For variety, put the white potato’s yellowish orange cousin the sweet potato on your menu. Sweet potatoes are full of the antioxidant beta carotene, which our body converts to vitamin A.
“Just one serving has all the beta carotene we need in a day,” says Chaffin. “Both sweet potatoes and russet potatoes are good sources of vitamin C, potassium, and fiber.”
A cup of chickpeas contains about 12 grams of dietary fiber and about 45 grams of carbohydrates, which makes this super high-carb legume just fine for those watching their carbs and weight.
“Legumes like chickpeas and lentils and all types of beans are high-carb food, but preferred carbohydrates because they contain essential vitamins, minerals,” says Dr. Escobar.
Another high-carb food that you might be surprised to learn won’t make you fat is bananas. First, bananas are high in blood pressure-lowering potassium, so a banana a day is a fine way to protect your heart. But if you’re concerned about a banana’s high sugar content, then eat a green banana.
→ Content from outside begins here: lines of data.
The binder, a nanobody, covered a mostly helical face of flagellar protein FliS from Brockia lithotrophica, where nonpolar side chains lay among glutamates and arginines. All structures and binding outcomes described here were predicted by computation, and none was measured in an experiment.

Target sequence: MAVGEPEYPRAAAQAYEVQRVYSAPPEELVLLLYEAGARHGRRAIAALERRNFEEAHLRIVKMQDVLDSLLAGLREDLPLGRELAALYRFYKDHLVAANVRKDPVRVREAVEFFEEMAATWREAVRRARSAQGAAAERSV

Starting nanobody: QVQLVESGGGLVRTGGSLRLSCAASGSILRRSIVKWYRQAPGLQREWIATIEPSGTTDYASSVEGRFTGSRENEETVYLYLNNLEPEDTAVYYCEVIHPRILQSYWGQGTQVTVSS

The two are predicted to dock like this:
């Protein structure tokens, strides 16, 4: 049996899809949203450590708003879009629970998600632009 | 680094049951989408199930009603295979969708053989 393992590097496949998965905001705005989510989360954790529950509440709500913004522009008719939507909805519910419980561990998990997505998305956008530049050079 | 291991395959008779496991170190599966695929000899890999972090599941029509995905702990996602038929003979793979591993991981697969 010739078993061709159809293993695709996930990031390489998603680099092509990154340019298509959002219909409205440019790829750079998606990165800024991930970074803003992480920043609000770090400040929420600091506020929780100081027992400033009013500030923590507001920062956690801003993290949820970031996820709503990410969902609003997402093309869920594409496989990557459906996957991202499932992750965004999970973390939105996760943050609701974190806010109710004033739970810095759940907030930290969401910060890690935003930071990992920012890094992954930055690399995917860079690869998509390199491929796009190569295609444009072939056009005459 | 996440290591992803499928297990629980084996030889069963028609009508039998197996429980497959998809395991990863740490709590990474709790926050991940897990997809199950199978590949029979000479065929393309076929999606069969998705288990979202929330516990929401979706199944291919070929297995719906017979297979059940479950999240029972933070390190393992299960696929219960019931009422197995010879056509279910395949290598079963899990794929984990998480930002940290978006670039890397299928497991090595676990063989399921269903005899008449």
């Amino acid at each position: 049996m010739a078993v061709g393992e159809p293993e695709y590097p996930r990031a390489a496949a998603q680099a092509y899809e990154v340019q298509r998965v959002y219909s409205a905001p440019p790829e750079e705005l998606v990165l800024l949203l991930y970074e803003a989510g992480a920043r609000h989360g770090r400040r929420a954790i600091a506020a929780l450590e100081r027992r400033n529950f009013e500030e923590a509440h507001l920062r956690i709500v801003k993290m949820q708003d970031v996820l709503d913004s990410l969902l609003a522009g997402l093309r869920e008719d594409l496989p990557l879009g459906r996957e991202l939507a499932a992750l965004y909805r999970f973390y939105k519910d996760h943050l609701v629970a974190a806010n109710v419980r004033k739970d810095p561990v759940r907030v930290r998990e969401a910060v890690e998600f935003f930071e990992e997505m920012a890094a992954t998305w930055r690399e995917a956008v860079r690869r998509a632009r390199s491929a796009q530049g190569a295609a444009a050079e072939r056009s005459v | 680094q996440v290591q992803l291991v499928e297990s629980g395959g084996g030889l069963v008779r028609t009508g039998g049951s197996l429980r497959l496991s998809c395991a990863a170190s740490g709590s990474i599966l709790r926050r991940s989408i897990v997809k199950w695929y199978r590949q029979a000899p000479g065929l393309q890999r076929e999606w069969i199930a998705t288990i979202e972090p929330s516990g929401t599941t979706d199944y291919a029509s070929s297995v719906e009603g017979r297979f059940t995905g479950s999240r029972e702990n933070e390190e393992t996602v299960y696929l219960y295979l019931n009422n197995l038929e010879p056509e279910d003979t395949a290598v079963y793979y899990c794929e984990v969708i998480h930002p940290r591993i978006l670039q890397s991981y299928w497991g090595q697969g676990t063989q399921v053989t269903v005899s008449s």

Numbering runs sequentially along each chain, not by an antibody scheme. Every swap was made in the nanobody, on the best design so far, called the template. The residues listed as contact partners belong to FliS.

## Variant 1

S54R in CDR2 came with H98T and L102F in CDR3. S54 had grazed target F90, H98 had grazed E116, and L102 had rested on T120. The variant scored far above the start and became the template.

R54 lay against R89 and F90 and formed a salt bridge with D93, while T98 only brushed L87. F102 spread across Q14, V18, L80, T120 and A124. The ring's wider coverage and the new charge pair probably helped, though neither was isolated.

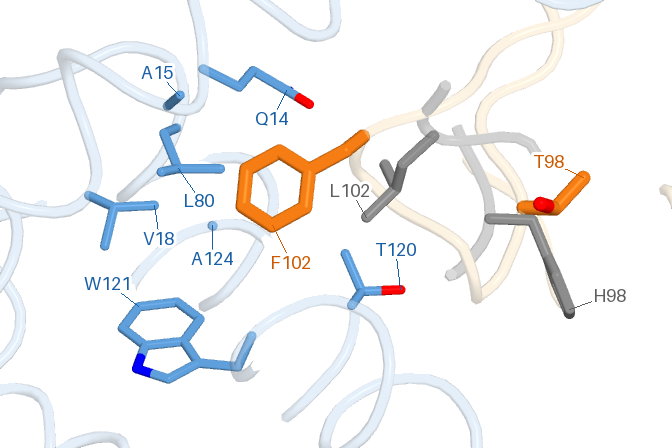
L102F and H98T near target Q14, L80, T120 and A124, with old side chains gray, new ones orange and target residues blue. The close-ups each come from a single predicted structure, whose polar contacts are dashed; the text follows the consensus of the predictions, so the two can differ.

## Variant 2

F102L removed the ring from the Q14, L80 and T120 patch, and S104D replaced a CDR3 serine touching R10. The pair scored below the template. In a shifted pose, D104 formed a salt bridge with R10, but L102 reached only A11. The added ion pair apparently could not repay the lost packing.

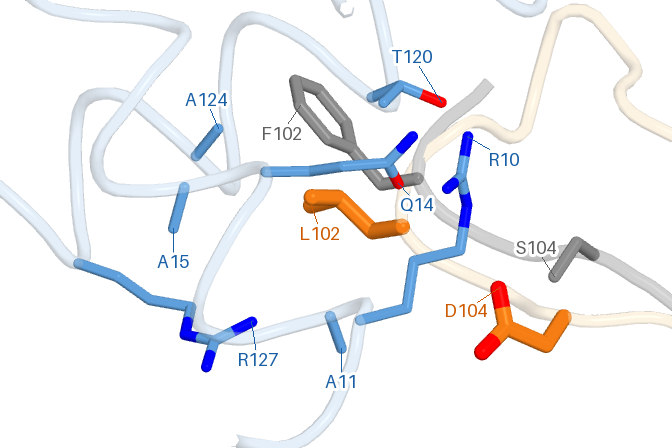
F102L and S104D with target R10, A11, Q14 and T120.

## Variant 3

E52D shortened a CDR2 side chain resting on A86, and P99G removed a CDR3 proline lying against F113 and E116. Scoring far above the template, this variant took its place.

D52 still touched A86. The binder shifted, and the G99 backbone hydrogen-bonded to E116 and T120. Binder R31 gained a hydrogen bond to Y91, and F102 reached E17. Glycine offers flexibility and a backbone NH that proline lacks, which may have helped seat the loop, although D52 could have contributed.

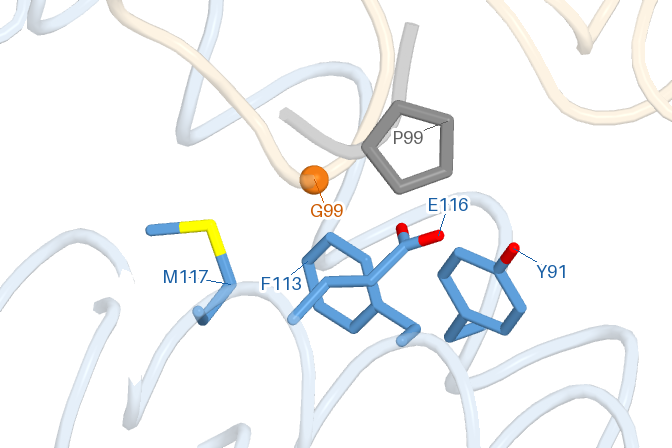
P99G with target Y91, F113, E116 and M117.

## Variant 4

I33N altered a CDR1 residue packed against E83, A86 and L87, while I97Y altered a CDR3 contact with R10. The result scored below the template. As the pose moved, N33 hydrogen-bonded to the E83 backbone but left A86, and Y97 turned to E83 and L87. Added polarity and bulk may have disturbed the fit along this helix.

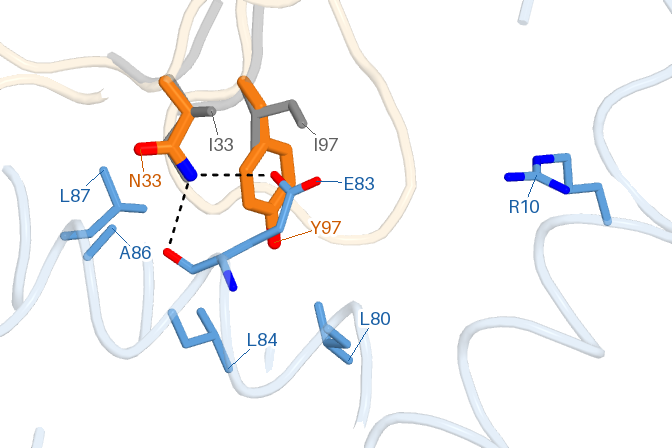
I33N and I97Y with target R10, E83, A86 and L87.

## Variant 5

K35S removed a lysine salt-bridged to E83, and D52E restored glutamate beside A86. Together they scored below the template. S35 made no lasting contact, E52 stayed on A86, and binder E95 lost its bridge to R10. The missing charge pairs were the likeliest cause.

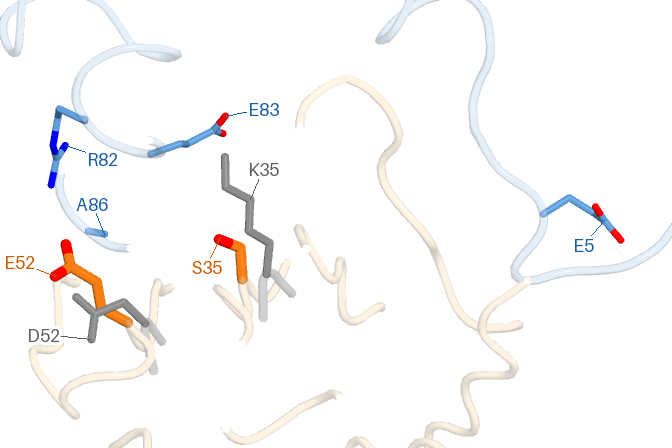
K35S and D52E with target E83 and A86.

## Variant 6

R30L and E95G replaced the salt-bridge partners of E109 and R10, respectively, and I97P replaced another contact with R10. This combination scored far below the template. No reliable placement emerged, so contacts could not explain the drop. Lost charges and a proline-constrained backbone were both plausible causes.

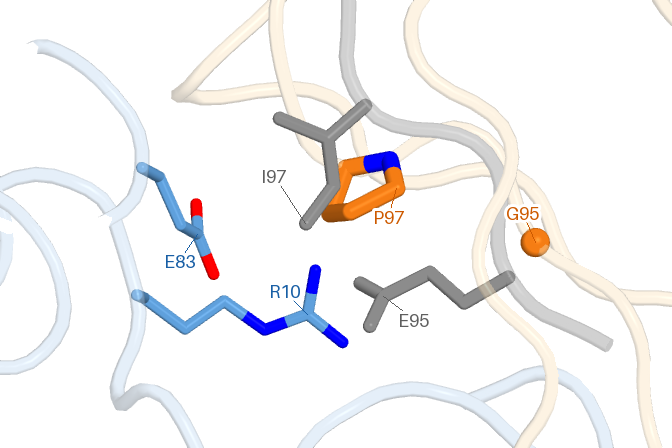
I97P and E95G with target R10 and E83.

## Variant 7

Unripe bananas have less sugar and, like cold potatoes, more resistant starch, which improves the ratio of healthy bacteria to unhealthy microbes in the gut.
When you feel you need a starch like rice as a side dish, swap in a serving of quinoa. This whole grain has a lot going for it: It’s a good source of fiber and protein, both of which will keep your hunger satisfied and slow the absorption of its carbohydrates (sugars) into your bloodstream.
“Refined grains like white rice and other processed grains increase your chances of weight gain and disease,” says Amy Goodson, MS, RD, author of The Sports Nutrition Playbook and member of our Medical Expert Board.
By contrast, a fiber-rich whole grain like quinoa takes longer to digest, so it tends to keep us from eating as much to feel full. And that digestion process boosts calorie burn. In one study in The American Journal of Clinical Nutrition, researchers found that subjects who ate whole grain foods for six months burned an extra 100 calories per day due to their increased resting metabolic rate.
Eating a variety of fruits, though high in carbs, will deliver health benefits that overshadow the calories and sugars you’re getting from these whole foods, say dietitians.
“When you mix up the colors, textures, and types of fruit, you are essentially getting a wide mix of vitamins, minerals, and phytochemical, which gives produce its variety of colors,” says Chaffin.
Make sure blueberries, raspberries and blackberries are in that mix. “Berries are a good choice to eat regularly,” she adds. “They all contain great quantities of fiber and are some of the most nutrient-dense carbohydrates you can eat, with high levels of antioxidants, vitamins, and minerals.”